▸ **WHAT THE TASK REQUIRES**: With the pictures omitted, print exactly the lines below, from the one containing "M31I near target" through the one containing "F32N and target L28.", and nothing else.

(Excerpts from a dataset)
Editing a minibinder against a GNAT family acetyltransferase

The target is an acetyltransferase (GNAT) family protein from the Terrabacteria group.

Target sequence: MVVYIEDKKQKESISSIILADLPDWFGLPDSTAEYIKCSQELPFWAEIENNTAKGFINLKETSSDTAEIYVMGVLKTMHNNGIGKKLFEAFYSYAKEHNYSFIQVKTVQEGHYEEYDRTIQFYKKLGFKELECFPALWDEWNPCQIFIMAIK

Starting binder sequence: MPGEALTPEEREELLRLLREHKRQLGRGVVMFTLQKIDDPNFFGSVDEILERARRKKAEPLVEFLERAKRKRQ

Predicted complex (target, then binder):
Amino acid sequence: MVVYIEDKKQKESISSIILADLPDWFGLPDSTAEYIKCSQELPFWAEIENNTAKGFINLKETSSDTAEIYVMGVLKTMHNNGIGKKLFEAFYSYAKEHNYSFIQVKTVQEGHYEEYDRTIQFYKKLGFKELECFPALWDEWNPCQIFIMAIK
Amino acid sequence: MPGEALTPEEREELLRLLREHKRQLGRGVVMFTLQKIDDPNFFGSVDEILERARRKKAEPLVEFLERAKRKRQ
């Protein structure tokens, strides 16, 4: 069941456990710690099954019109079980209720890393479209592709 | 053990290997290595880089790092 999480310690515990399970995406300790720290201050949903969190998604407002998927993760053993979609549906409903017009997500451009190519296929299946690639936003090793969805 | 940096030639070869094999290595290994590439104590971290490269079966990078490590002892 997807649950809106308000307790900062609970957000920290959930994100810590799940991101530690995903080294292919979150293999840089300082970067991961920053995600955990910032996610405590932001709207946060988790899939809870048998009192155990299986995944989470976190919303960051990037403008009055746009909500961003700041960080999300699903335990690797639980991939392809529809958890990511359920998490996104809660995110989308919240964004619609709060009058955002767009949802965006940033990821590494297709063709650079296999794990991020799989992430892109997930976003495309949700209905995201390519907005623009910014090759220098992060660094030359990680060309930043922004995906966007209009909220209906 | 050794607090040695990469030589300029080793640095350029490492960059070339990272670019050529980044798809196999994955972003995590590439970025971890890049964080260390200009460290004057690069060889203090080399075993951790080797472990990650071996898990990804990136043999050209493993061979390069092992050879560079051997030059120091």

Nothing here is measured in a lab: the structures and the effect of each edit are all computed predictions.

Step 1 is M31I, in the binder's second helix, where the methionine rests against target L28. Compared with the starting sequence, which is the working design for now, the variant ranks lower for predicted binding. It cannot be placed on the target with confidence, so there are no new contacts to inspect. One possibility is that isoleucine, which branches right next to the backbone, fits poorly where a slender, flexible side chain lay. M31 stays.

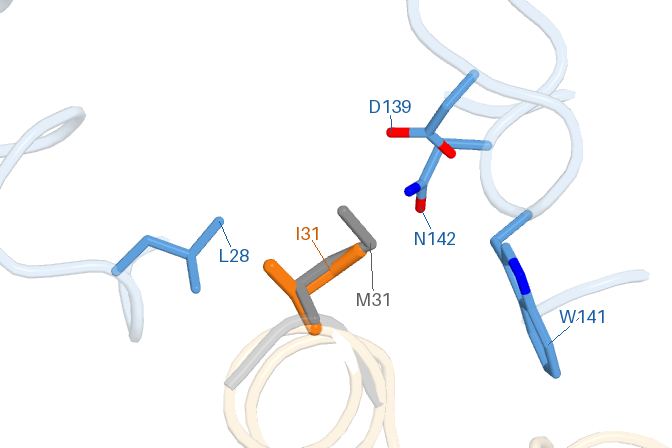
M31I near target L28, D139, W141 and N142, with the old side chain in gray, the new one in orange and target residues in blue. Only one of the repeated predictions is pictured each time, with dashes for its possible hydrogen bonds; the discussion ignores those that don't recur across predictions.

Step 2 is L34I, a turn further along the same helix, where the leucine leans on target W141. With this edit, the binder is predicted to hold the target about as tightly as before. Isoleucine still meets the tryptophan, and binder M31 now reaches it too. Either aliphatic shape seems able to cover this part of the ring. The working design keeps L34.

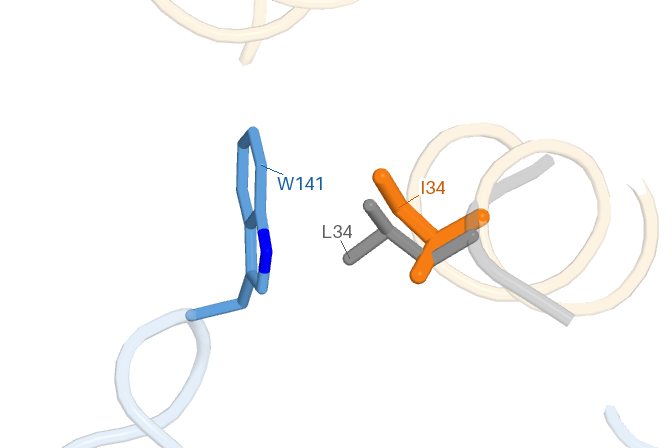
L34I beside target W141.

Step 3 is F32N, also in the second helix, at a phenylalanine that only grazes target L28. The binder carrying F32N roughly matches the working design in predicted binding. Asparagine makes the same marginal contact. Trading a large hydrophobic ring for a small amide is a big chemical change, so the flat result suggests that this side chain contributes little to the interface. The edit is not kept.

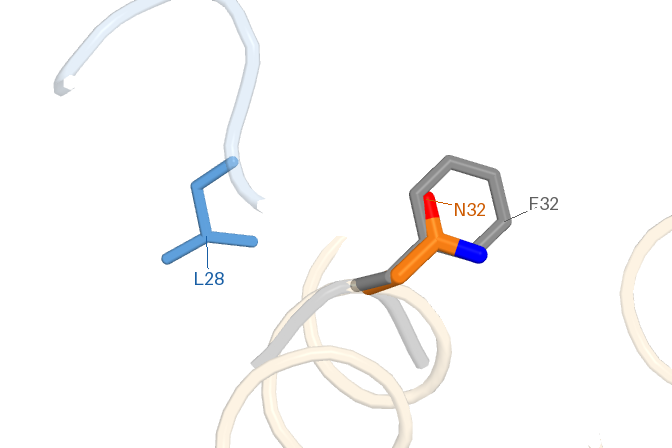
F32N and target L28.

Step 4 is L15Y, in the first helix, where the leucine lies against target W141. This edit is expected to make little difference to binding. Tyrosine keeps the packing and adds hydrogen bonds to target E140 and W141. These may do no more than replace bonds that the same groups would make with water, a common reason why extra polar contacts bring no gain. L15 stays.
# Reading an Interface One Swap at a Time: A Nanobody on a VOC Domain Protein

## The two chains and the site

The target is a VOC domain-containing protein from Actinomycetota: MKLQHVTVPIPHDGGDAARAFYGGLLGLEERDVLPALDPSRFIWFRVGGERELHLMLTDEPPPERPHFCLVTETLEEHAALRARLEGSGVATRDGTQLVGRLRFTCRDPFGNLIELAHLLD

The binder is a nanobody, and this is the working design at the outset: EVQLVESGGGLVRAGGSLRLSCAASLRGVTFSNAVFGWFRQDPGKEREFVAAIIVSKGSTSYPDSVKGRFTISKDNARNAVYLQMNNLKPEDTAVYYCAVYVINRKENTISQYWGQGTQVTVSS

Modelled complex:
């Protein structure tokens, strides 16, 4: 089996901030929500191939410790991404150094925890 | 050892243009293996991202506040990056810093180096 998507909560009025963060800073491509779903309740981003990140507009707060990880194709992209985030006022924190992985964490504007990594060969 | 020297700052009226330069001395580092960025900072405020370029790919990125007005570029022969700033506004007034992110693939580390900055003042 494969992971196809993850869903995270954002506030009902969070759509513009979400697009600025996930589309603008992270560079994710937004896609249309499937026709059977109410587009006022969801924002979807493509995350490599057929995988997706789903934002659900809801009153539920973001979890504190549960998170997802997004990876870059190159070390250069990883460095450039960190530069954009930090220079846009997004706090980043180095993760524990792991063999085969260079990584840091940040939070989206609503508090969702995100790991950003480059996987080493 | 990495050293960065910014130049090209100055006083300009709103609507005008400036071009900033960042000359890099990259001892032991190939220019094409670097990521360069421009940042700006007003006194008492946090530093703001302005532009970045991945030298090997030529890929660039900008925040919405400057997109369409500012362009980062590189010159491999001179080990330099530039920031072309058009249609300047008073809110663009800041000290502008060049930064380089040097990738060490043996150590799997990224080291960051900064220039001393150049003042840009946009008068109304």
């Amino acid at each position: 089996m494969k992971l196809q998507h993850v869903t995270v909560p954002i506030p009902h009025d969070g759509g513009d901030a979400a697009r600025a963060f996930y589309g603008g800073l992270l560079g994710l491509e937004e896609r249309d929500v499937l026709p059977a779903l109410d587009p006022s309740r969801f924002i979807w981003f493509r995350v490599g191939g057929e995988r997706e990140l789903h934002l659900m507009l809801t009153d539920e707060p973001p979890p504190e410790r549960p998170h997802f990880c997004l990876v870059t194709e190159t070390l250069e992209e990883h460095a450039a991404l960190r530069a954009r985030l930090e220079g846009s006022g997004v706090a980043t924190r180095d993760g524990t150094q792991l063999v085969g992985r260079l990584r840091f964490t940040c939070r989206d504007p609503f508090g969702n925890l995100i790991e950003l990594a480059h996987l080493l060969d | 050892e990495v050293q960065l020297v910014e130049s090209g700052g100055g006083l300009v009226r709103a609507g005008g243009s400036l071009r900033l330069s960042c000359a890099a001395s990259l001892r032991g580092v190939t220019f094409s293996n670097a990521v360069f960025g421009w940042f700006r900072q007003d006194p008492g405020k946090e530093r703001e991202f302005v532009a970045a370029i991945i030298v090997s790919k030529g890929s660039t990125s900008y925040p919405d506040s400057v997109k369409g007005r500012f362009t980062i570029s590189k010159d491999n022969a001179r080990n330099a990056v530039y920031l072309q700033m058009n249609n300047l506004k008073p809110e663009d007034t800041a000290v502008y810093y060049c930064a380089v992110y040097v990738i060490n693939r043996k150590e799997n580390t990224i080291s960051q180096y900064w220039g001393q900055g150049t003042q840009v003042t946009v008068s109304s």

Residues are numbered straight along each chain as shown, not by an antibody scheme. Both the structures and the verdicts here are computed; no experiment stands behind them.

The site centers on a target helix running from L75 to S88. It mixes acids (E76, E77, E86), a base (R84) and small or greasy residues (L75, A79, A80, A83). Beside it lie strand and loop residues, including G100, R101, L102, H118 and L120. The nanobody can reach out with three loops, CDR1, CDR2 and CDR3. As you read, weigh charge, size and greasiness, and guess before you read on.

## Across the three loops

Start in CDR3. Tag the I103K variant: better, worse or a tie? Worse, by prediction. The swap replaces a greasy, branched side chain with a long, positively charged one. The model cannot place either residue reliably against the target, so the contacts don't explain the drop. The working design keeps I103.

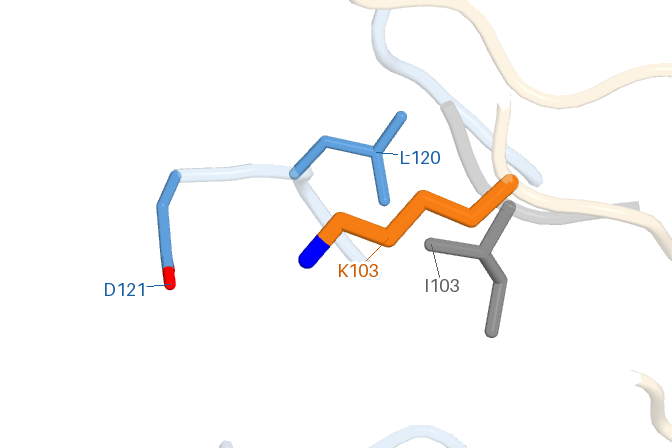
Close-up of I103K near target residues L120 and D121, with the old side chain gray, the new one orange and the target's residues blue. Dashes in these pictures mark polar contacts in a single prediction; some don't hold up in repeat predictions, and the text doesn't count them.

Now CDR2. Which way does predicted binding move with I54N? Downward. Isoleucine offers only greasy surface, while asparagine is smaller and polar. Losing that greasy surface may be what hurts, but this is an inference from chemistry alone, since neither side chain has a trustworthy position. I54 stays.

▸ **EXPECTED OUTPUT**:
M31I near target L28, D139, W141 and N142, with the old side chain in gray, the new one in orange and target residues in blue. Only one of the repeated predictions is pictured each time, with dashes for its possible hydrogen bonds; the discussion ignores those that don't recur across predictions.

Step 2 is L34I, a turn further along the same helix, where the leucine leans on target W141. With this edit, the binder is predicted to hold the target about as tightly as before. Isoleucine still meets the tryptophan, and binder M31 now reaches it too. Either aliphatic shape seems able to cover this part of the ring. The working design keeps L34.

L34I beside target W141.

Step 3 is F32N, also in the second helix, at a phenylalanine that only grazes target L28. The binder carrying F32N roughly matches the working design in predicted binding. Asparagine makes the same marginal contact. Trading a large hydrophobic ring for a small amide is a big chemical change, so the flat result suggests that this side chain contributes little to the interface. The edit is not kept.

F32N and target L28.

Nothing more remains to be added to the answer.